● Work instructions: From the line containing "## The sheet and its bordering loops" down to the final line of the entries below, quote every line verbatim. Exclude pictures.

[Excerpts from a dataset]

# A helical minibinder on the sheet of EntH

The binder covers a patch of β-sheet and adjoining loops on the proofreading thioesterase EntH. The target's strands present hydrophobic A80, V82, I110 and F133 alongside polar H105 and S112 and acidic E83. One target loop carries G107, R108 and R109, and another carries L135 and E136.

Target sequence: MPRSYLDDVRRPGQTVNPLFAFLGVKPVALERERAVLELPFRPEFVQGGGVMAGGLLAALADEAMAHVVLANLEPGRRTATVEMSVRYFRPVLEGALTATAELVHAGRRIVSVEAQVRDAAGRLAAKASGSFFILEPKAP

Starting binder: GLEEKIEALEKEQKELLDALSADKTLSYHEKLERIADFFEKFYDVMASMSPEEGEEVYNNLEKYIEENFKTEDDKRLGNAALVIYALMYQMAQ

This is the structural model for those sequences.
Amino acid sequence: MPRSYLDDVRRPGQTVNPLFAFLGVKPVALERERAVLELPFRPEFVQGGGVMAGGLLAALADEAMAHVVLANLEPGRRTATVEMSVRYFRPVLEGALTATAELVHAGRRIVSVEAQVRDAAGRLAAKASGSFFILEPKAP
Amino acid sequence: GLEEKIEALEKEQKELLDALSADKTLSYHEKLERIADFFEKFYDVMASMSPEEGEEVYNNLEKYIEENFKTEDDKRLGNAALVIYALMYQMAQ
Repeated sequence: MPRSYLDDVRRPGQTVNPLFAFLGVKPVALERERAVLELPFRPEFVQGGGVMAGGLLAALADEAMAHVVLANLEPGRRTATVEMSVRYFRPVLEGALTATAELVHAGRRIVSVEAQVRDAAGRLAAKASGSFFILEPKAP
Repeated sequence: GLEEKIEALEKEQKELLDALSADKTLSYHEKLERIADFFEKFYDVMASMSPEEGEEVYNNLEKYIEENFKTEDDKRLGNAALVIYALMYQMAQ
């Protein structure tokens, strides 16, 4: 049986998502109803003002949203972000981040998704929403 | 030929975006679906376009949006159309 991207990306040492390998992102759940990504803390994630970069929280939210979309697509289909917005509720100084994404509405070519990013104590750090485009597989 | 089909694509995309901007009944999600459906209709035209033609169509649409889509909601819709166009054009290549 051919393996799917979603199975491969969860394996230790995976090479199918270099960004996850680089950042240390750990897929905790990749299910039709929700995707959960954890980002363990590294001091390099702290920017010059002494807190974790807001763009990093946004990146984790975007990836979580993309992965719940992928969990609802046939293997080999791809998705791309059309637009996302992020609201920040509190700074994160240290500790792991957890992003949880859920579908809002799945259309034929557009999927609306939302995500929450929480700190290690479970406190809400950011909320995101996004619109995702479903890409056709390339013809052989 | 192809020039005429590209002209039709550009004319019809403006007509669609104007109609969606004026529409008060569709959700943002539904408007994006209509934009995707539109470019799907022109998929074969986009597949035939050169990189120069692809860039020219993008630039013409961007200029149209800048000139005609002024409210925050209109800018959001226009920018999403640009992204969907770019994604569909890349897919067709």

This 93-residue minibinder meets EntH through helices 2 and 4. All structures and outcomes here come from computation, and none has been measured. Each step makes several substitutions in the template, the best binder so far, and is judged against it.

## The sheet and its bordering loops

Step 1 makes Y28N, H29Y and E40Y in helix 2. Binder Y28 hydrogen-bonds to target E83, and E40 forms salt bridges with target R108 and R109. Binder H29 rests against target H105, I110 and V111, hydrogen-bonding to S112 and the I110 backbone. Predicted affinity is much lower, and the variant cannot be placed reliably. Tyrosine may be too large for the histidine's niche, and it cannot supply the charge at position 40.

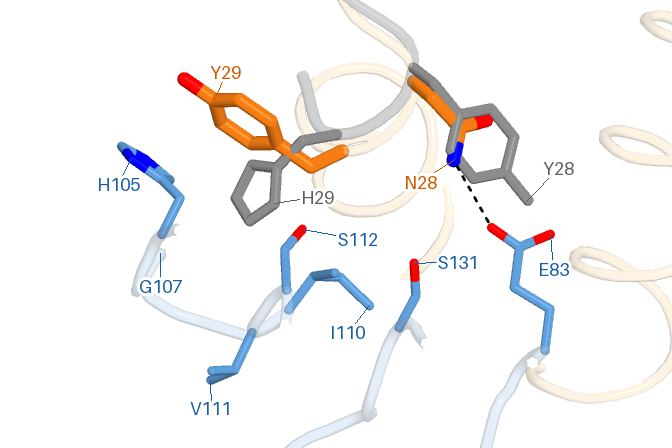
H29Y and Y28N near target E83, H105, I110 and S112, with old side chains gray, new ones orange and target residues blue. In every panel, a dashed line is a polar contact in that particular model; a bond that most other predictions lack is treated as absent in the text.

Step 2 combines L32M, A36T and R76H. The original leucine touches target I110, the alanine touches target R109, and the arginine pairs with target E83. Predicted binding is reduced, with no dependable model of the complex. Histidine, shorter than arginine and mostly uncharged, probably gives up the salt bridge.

● Finished exercise:
## The sheet and its bordering loops

Step 1 makes Y28N, H29Y and E40Y in helix 2. Binder Y28 hydrogen-bonds to target E83, and E40 forms salt bridges with target R108 and R109. Binder H29 rests against target H105, I110 and V111, hydrogen-bonding to S112 and the I110 backbone. Predicted affinity is much lower, and the variant cannot be placed reliably. Tyrosine may be too large for the histidine's niche, and it cannot supply the charge at position 40.

H29Y and Y28N near target E83, H105, I110 and S112, with old side chains gray, new ones orange and target residues blue. In every panel, a dashed line is a polar contact in that particular model; a bond that most other predictions lack is treated as absent in the text.

Step 2 combines L32M, A36T and R76H. The original leucine touches target I110, the alanine touches target R109, and the arginine pairs with target E83. Predicted binding is reduced, with no dependable model of the complex. Histidine, shorter than arginine and mostly uncharged, probably gives up the salt bridge.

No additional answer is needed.